Défense des victimes
La grande affaire de l’avocat est naturellement la promotion des droits et la défense des victimes. Un décret du 9 octobre 1981 permet aux simples citoyens de saisir la Cour européenne des droits de l’homme, dont les décisions s’imposent à la justice française. Il crée en septembre 1982 un bureau d’aide aux victimes à la chancellerie, puis facilite l’accès à l’aide judiciaire en permettant aux justiciables les plus défavorisés de choisir leur avocat commis d’office, avec une indemnisation pour leur défenseur (loi du 31 décembre 1982).

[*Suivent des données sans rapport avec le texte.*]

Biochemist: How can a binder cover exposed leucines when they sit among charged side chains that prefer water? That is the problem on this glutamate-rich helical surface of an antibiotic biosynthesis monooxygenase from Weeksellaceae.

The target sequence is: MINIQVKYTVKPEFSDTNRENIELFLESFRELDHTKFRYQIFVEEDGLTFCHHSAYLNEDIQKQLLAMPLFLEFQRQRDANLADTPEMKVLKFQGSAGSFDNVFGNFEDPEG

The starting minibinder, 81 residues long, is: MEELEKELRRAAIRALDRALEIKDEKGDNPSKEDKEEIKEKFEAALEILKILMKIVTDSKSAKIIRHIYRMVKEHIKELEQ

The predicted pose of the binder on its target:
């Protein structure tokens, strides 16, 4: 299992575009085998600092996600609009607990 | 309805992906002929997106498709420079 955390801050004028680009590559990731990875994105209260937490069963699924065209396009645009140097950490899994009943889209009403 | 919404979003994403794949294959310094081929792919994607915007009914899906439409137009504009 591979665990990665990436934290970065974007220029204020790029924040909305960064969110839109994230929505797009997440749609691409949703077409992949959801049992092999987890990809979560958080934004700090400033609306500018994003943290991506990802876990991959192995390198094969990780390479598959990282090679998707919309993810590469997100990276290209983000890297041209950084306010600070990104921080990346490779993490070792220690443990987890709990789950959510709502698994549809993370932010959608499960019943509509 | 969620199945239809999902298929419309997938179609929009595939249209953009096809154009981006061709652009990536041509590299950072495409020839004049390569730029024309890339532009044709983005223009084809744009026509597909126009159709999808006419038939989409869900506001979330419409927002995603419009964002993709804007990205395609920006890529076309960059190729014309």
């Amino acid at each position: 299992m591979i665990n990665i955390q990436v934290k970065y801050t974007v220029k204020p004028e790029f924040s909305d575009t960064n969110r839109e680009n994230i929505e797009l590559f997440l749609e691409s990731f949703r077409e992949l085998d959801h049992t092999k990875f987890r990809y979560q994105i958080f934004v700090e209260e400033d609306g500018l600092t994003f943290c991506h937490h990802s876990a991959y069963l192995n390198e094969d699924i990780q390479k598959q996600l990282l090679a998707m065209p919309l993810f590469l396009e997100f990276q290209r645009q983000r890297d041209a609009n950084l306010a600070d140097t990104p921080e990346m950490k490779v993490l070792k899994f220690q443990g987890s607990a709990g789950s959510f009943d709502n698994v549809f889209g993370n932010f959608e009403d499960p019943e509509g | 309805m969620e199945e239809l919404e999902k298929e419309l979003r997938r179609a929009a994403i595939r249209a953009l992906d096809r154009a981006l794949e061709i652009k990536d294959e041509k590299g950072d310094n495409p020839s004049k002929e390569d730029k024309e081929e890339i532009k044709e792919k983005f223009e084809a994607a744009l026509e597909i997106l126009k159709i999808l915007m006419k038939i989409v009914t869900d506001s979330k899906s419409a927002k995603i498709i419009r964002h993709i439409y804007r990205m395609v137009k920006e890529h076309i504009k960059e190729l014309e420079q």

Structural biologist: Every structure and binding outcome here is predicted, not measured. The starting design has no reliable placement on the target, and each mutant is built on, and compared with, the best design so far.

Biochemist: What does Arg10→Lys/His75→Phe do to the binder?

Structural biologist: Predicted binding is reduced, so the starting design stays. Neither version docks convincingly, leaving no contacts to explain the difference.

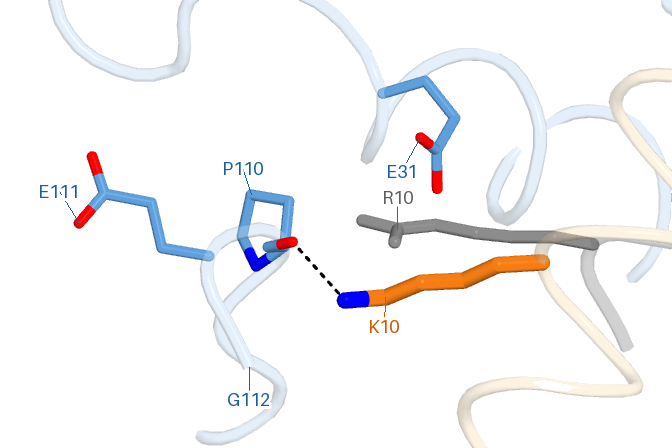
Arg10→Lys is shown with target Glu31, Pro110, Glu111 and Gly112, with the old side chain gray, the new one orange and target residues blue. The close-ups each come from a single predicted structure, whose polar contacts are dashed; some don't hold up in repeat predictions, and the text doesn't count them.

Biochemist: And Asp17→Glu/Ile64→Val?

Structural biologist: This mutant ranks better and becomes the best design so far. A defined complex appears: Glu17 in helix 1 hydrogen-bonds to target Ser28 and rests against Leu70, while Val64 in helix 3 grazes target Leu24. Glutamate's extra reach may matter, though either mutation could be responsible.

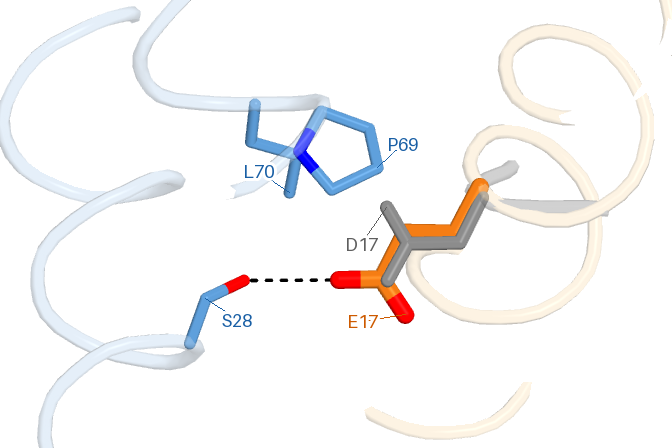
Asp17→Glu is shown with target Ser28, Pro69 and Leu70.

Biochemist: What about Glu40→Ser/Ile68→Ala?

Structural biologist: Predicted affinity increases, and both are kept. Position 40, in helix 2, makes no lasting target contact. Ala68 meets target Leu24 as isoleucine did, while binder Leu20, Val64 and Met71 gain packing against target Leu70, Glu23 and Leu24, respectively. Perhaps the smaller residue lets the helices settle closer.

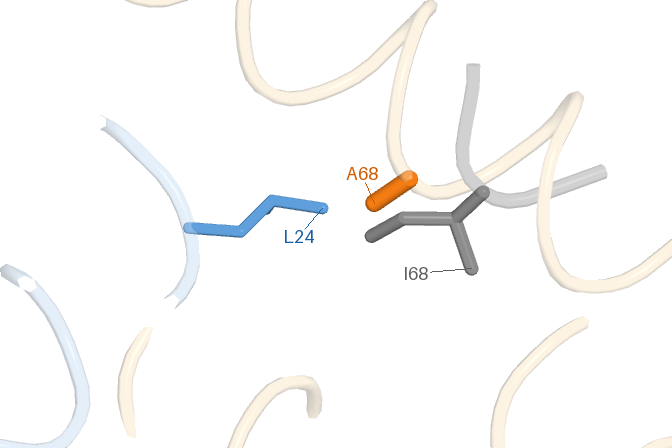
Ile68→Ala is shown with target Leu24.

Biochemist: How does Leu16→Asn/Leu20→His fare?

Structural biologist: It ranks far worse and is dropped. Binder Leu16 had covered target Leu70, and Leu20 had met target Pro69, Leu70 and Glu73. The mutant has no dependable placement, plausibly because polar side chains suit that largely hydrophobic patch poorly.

L’année suivante, le budget de la chancellerie comprend pour la première fois des subventions aux associations d’aide aux victimes, puis prévoit leur indemnisation en cas d’attentat (8 juillet 1983) et d’accident de la route (5 juillet 1985). L’édifice est chapeauté par la création de l’Institut national d’aide aux victimes et de médiation, le 20 janvier 1986. En matière civile, l’égalité des régimes matrimoniaux est consacrée le 23 décembre 1985 ; il devient possible, à titre d’usage, de joindre à l’enfant le nom du parent qui n’a pas transmis le sien.
Robert Badinter se penche aussi très vite sur le sort des détenus. Les très décriés quartiers de haute sécurité sont supprimés par décret du 26 février 1982, les parloirs libres, sans séparation ni hygiaphone, autorisés par celui du 26 janvier 1983. Il crée pour les petites peines, et comme alternative à l’enfermement, les travaux d’intérêt général, dont le succès va croissant – 30 000 postes sont prévus pour 2022.